[Stored items]

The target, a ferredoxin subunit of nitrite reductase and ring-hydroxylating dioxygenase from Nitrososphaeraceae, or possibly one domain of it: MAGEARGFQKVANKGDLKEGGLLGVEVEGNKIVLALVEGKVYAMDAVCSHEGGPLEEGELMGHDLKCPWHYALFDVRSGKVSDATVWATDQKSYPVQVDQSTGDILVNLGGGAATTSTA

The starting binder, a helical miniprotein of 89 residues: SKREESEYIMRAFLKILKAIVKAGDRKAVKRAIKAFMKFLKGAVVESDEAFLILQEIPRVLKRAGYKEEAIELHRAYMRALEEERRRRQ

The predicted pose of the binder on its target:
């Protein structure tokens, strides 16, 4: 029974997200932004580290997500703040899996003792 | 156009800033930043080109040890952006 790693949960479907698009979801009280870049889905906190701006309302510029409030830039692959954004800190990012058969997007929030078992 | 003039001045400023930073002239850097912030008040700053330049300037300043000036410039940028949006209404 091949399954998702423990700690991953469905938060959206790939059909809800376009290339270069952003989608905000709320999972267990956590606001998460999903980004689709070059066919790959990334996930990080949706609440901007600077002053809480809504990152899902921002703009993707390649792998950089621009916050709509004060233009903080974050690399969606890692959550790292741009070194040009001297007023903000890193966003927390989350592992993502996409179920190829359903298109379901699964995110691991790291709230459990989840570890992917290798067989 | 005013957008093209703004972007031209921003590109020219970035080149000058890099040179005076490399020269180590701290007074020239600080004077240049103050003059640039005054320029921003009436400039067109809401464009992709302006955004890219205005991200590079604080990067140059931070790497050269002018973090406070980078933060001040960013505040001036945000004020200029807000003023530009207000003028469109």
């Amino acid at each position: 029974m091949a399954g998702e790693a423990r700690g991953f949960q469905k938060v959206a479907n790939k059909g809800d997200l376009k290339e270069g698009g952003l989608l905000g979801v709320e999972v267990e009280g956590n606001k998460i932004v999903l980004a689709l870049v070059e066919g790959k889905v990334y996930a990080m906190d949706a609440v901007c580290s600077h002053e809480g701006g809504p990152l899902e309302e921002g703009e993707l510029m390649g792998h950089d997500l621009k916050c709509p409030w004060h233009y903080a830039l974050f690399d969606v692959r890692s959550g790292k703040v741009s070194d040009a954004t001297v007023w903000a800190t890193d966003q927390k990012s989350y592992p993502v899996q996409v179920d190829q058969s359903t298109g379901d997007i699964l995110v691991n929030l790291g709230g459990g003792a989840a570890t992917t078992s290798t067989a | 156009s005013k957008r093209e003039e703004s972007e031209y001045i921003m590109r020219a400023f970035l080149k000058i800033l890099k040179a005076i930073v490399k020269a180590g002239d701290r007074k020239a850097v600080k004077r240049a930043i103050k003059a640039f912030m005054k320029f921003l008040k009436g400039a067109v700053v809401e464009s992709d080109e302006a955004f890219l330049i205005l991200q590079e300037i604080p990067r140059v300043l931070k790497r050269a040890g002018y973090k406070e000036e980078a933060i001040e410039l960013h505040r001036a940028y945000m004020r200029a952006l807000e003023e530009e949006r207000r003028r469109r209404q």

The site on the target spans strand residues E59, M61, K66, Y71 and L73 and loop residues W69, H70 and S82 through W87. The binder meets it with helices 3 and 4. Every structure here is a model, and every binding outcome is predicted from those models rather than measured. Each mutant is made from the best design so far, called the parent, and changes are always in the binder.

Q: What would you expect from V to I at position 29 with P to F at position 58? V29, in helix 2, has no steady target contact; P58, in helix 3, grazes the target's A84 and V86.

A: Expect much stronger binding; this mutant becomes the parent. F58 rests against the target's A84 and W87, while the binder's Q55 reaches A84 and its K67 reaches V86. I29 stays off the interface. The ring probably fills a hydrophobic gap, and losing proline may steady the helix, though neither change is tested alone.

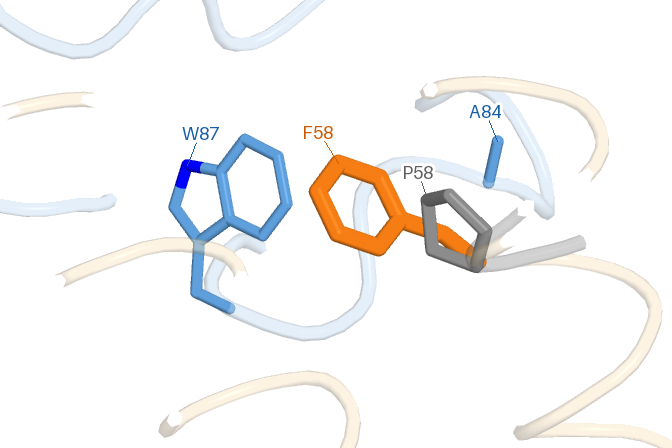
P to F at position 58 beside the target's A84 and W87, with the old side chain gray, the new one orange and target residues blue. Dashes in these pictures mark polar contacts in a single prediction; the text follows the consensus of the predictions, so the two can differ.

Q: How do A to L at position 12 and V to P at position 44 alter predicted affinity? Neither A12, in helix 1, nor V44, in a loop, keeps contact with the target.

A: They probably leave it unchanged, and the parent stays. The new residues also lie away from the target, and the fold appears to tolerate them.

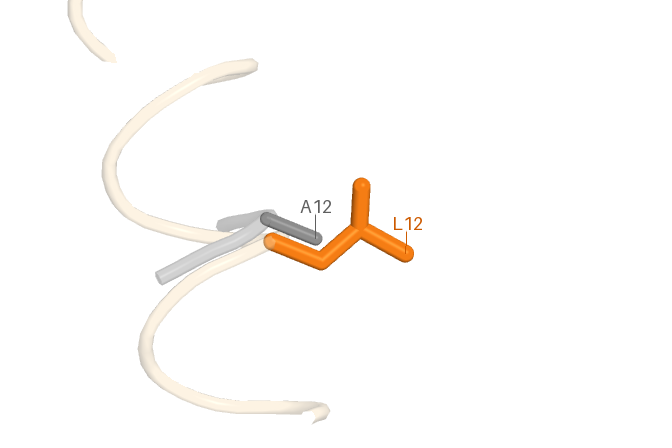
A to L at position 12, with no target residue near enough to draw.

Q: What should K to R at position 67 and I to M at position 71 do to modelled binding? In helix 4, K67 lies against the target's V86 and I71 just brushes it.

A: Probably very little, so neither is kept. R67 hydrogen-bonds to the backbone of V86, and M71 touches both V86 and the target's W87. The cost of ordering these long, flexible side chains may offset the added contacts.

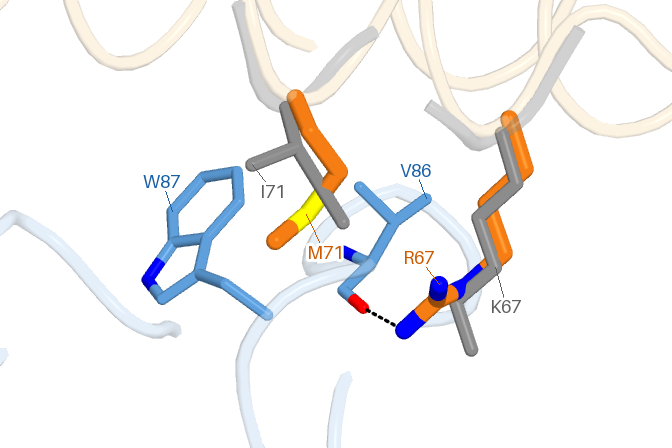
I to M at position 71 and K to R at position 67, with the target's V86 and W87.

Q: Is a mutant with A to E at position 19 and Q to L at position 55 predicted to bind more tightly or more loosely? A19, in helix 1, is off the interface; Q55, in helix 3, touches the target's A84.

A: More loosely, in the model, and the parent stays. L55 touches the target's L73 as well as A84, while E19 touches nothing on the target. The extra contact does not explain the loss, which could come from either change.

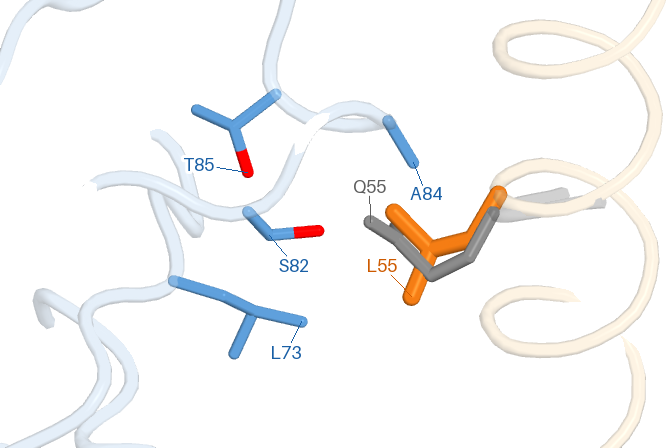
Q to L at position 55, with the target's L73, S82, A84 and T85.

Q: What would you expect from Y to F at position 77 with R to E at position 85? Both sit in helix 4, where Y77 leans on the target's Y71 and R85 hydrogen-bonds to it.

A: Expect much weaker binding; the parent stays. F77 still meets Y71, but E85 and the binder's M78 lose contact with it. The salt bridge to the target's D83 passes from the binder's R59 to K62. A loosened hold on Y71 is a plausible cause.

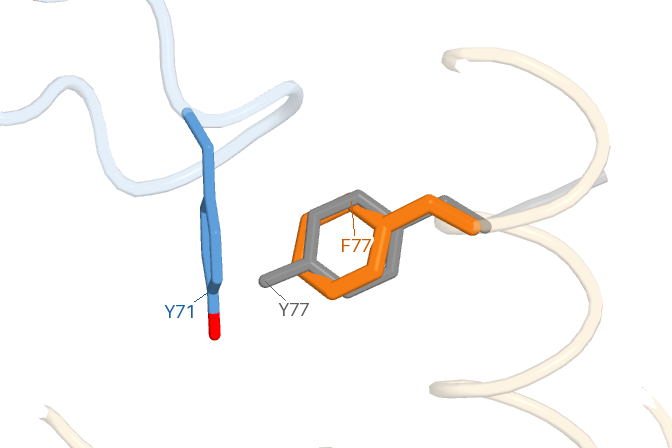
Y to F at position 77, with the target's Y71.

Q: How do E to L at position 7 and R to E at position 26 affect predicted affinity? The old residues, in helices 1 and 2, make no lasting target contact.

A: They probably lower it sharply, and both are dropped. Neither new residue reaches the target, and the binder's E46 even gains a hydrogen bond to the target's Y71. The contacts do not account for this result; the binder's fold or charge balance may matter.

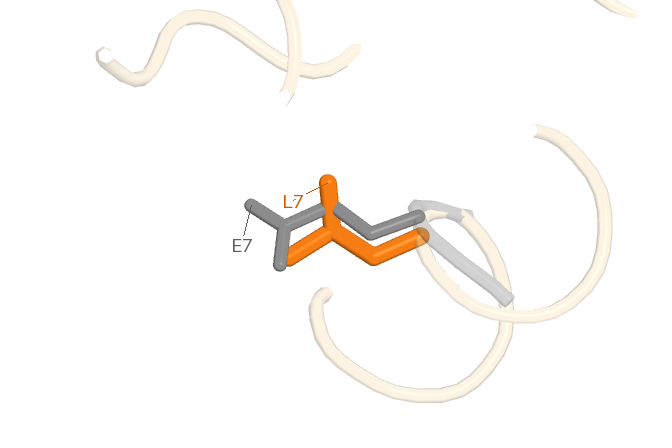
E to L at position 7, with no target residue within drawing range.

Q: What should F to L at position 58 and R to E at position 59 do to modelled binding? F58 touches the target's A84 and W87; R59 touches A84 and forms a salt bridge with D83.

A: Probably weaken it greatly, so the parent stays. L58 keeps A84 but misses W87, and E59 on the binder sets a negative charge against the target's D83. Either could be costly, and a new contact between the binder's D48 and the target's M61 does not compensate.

Task brief — Make an exact copy of the data above, pictures excluded.

Task result —
The target, a ferredoxin subunit of nitrite reductase and ring-hydroxylating dioxygenase from Nitrososphaeraceae, or possibly one domain of it: MAGEARGFQKVANKGDLKEGGLLGVEVEGNKIVLALVEGKVYAMDAVCSHEGGPLEEGELMGHDLKCPWHYALFDVRSGKVSDATVWATDQKSYPVQVDQSTGDILVNLGGGAATTSTA

The starting binder, a helical miniprotein of 89 residues: SKREESEYIMRAFLKILKAIVKAGDRKAVKRAIKAFMKFLKGAVVESDEAFLILQEIPRVLKRAGYKEEAIELHRAYMRALEEERRRRQ

The predicted pose of the binder on its target:
């Protein structure tokens, strides 16, 4: 029974997200932004580290997500703040899996003792 | 156009800033930043080109040890952006 790693949960479907698009979801009280870049889905906190701006309302510029409030830039692959954004800190990012058969997007929030078992 | 003039001045400023930073002239850097912030008040700053330049300037300043000036410039940028949006209404 091949399954998702423990700690991953469905938060959206790939059909809800376009290339270069952003989608905000709320999972267990956590606001998460999903980004689709070059066919790959990334996930990080949706609440901007600077002053809480809504990152899902921002703009993707390649792998950089621009916050709509004060233009903080974050690399969606890692959550790292741009070194040009001297007023903000890193966003927390989350592992993502996409179920190829359903298109379901699964995110691991790291709230459990989840570890992917290798067989 | 005013957008093209703004972007031209921003590109020219970035080149000058890099040179005076490399020269180590701290007074020239600080004077240049103050003059640039005054320029921003009436400039067109809401464009992709302006955004890219205005991200590079604080990067140059931070790497050269002018973090406070980078933060001040960013505040001036945000004020200029807000003023530009207000003028469109």
């Amino acid at each position: 029974m091949a399954g998702e790693a423990r700690g991953f949960q469905k938060v959206a479907n790939k059909g809800d997200l376009k290339e270069g698009g952003l989608l905000g979801v709320e999972v267990e009280g956590n606001k998460i932004v999903l980004a689709l870049v070059e066919g790959k889905v990334y996930a990080m906190d949706a609440v901007c580290s600077h002053e809480g701006g809504p990152l899902e309302e921002g703009e993707l510029m390649g792998h950089d997500l621009k916050c709509p409030w004060h233009y903080a830039l974050f690399d969606v692959r890692s959550g790292k703040v741009s070194d040009a954004t001297v007023w903000a800190t890193d966003q927390k990012s989350y592992p993502v899996q996409v179920d190829q058969s359903t298109g379901d997007i699964l995110v691991n929030l790291g709230g459990g003792a989840a570890t992917t078992s290798t067989a | 156009s005013k957008r093209e003039e703004s972007e031209y001045i921003m590109r020219a400023f970035l080149k000058i800033l890099k040179a005076i930073v490399k020269a180590g002239d701290r007074k020239a850097v600080k004077r240049a930043i103050k003059a640039f912030m005054k320029f921003l008040k009436g400039a067109v700053v809401e464009s992709d080109e302006a955004f890219l330049i205005l991200q590079e300037i604080p990067r140059v300043l931070k790497r050269a040890g002018y973090k406070e000036e980078a933060i001040e410039l960013h505040r001036a940028y945000m004020r200029a952006l807000e003023e530009e949006r207000r003028r469109r209404q």

The site on the target spans strand residues E59, M61, K66, Y71 and L73 and loop residues W69, H70 and S82 through W87. The binder meets it with helices 3 and 4. Every structure here is a model, and every binding outcome is predicted from those models rather than measured. Each mutant is made from the best design so far, called the parent, and changes are always in the binder.

Q: What would you expect from V to I at position 29 with P to F at position 58? V29, in helix 2, has no steady target contact; P58, in helix 3, grazes the target's A84 and V86.

A: Expect much stronger binding; this mutant becomes the parent. F58 rests against the target's A84 and W87, while the binder's Q55 reaches A84 and its K67 reaches V86. I29 stays off the interface. The ring probably fills a hydrophobic gap, and losing proline may steady the helix, though neither change is tested alone.

P to F at position 58 beside the target's A84 and W87, with the old side chain gray, the new one orange and target residues blue. Dashes in these pictures mark polar contacts in a single prediction; the text follows the consensus of the predictions, so the two can differ.

Q: How do A to L at position 12 and V to P at position 44 alter predicted affinity? Neither A12, in helix 1, nor V44, in a loop, keeps contact with the target.

A: They probably leave it unchanged, and the parent stays. The new residues also lie away from the target, and the fold appears to tolerate them.

A to L at position 12, with no target residue near enough to draw.

Q: What should K to R at position 67 and I to M at position 71 do to modelled binding? In helix 4, K67 lies against the target's V86 and I71 just brushes it.

A: Probably very little, so neither is kept. R67 hydrogen-bonds to the backbone of V86, and M71 touches both V86 and the target's W87. The cost of ordering these long, flexible side chains may offset the added contacts.

I to M at position 71 and K to R at position 67, with the target's V86 and W87.

Q: Is a mutant with A to E at position 19 and Q to L at position 55 predicted to bind more tightly or more loosely? A19, in helix 1, is off the interface; Q55, in helix 3, touches the target's A84.

A: More loosely, in the model, and the parent stays. L55 touches the target's L73 as well as A84, while E19 touches nothing on the target. The extra contact does not explain the loss, which could come from either change.

Q to L at position 55, with the target's L73, S82, A84 and T85.

Q: What would you expect from Y to F at position 77 with R to E at position 85? Both sit in helix 4, where Y77 leans on the target's Y71 and R85 hydrogen-bonds to it.

A: Expect much weaker binding; the parent stays. F77 still meets Y71, but E85 and the binder's M78 lose contact with it. The salt bridge to the target's D83 passes from the binder's R59 to K62. A loosened hold on Y71 is a plausible cause.

Y to F at position 77, with the target's Y71.

Q: How do E to L at position 7 and R to E at position 26 affect predicted affinity? The old residues, in helices 1 and 2, make no lasting target contact.

A: They probably lower it sharply, and both are dropped. Neither new residue reaches the target, and the binder's E46 even gains a hydrogen bond to the target's Y71. The contacts do not account for this result; the binder's fold or charge balance may matter.

E to L at position 7, with no target residue within drawing range.

Q: What should F to L at position 58 and R to E at position 59 do to modelled binding? F58 touches the target's A84 and W87; R59 touches A84 and forms a salt bridge with D83.

A: Probably weaken it greatly, so the parent stays. L58 keeps A84 but misses W87, and E59 on the binder sets a negative charge against the target's D83. Either could be costly, and a new contact between the binder's D48 and the target's M61 does not compensate.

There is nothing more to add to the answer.